### Task directions
Copy the lines below verbatim. Begin with the first and end with the line containing "## Glu11Gln, Ile17Ala, Tyr19Ser and Tyr22Pro".

Data Start Marker

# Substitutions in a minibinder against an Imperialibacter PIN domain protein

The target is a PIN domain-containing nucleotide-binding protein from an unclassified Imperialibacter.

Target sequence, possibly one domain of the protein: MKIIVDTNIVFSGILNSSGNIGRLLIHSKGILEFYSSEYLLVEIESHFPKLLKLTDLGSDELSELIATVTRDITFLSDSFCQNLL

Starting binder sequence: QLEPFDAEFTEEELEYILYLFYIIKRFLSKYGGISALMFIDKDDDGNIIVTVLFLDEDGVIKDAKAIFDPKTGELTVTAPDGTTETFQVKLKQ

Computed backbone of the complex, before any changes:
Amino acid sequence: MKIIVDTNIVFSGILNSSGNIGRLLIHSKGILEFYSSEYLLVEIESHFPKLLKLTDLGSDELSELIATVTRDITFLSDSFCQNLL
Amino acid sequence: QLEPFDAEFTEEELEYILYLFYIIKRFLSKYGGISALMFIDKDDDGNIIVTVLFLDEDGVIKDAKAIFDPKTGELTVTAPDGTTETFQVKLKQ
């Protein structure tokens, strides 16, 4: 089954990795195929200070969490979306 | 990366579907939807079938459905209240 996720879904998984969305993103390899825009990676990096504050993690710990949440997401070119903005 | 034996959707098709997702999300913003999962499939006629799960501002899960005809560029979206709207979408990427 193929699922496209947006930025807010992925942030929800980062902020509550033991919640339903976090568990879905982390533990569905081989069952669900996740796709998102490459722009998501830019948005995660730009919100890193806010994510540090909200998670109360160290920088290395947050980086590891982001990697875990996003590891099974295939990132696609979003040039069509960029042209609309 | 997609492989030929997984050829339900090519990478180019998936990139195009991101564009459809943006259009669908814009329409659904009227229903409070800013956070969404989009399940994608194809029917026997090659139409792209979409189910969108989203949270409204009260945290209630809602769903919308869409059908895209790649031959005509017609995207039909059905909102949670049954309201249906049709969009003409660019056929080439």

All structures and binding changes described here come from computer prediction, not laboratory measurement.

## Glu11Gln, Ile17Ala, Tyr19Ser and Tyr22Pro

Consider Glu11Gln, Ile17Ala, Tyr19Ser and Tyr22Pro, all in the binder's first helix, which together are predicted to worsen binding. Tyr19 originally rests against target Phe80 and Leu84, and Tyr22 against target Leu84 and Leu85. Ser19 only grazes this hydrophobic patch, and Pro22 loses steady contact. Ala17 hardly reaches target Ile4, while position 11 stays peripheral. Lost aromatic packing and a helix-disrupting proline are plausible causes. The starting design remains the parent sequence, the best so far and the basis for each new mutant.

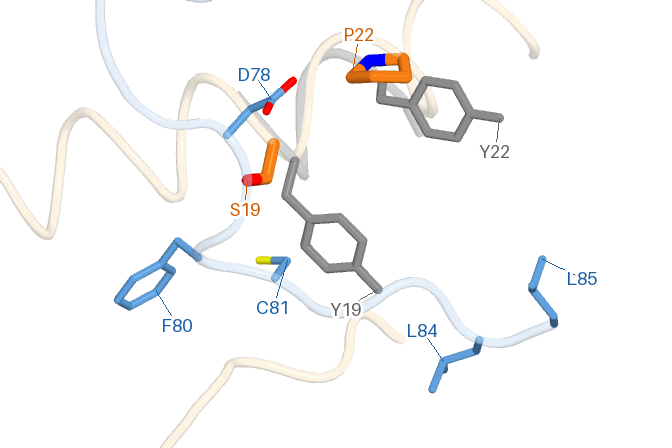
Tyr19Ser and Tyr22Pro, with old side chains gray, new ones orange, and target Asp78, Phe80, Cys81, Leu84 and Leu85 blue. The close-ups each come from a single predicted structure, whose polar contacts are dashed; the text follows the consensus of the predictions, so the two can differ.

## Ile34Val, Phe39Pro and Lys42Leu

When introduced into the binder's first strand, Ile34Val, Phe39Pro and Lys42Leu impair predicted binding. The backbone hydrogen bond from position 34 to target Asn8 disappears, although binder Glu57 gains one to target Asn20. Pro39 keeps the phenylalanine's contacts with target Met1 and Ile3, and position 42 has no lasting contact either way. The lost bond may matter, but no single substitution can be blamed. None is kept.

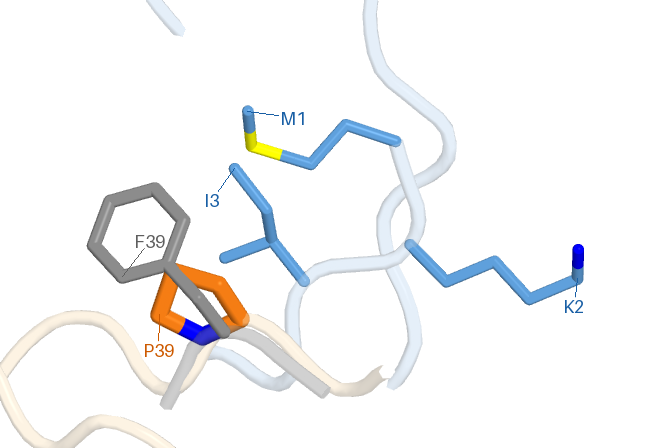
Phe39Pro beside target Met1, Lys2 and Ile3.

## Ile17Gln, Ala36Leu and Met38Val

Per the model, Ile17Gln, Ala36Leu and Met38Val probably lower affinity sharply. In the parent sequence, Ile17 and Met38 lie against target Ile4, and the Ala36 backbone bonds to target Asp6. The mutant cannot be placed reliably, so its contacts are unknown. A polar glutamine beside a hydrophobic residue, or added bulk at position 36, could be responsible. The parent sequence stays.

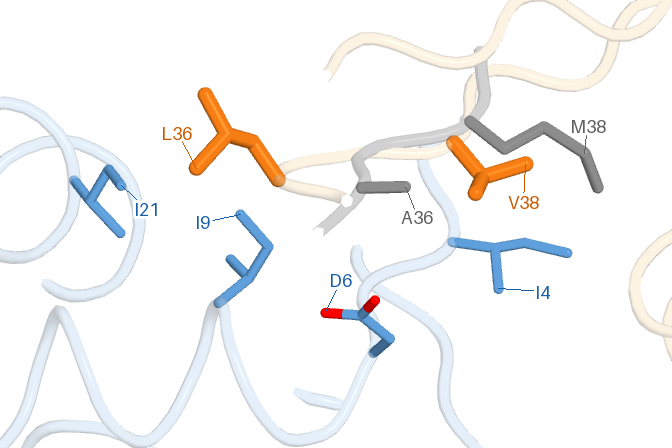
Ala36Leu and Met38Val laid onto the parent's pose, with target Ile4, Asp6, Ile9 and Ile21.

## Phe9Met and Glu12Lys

Data End Marker

### Response to this exercise
# Substitutions in a minibinder against an Imperialibacter PIN domain protein

The target is a PIN domain-containing nucleotide-binding protein from an unclassified Imperialibacter.

Target sequence, possibly one domain of the protein: MKIIVDTNIVFSGILNSSGNIGRLLIHSKGILEFYSSEYLLVEIESHFPKLLKLTDLGSDELSELIATVTRDITFLSDSFCQNLL

Starting binder sequence: QLEPFDAEFTEEELEYILYLFYIIKRFLSKYGGISALMFIDKDDDGNIIVTVLFLDEDGVIKDAKAIFDPKTGELTVTAPDGTTETFQVKLKQ

Computed backbone of the complex, before any changes:
Amino acid sequence: MKIIVDTNIVFSGILNSSGNIGRLLIHSKGILEFYSSEYLLVEIESHFPKLLKLTDLGSDELSELIATVTRDITFLSDSFCQNLL
Amino acid sequence: QLEPFDAEFTEEELEYILYLFYIIKRFLSKYGGISALMFIDKDDDGNIIVTVLFLDEDGVIKDAKAIFDPKTGELTVTAPDGTTETFQVKLKQ
């Protein structure tokens, strides 16, 4: 089954990795195929200070969490979306 | 990366579907939807079938459905209240 996720879904998984969305993103390899825009990676990096504050993690710990949440997401070119903005 | 034996959707098709997702999300913003999962499939006629799960501002899960005809560029979206709207979408990427 193929699922496209947006930025807010992925942030929800980062902020509550033991919640339903976090568990879905982390533990569905081989069952669900996740796709998102490459722009998501830019948005995660730009919100890193806010994510540090909200998670109360160290920088290395947050980086590891982001990697875990996003590891099974295939990132696609979003040039069509960029042209609309 | 997609492989030929997984050829339900090519990478180019998936990139195009991101564009459809943006259009669908814009329409659904009227229903409070800013956070969404989009399940994608194809029917026997090659139409792209979409189910969108989203949270409204009260945290209630809602769903919308869409059908895209790649031959005509017609995207039909059905909102949670049954309201249906049709969009003409660019056929080439």

All structures and binding changes described here come from computer prediction, not laboratory measurement.

## Glu11Gln, Ile17Ala, Tyr19Ser and Tyr22Pro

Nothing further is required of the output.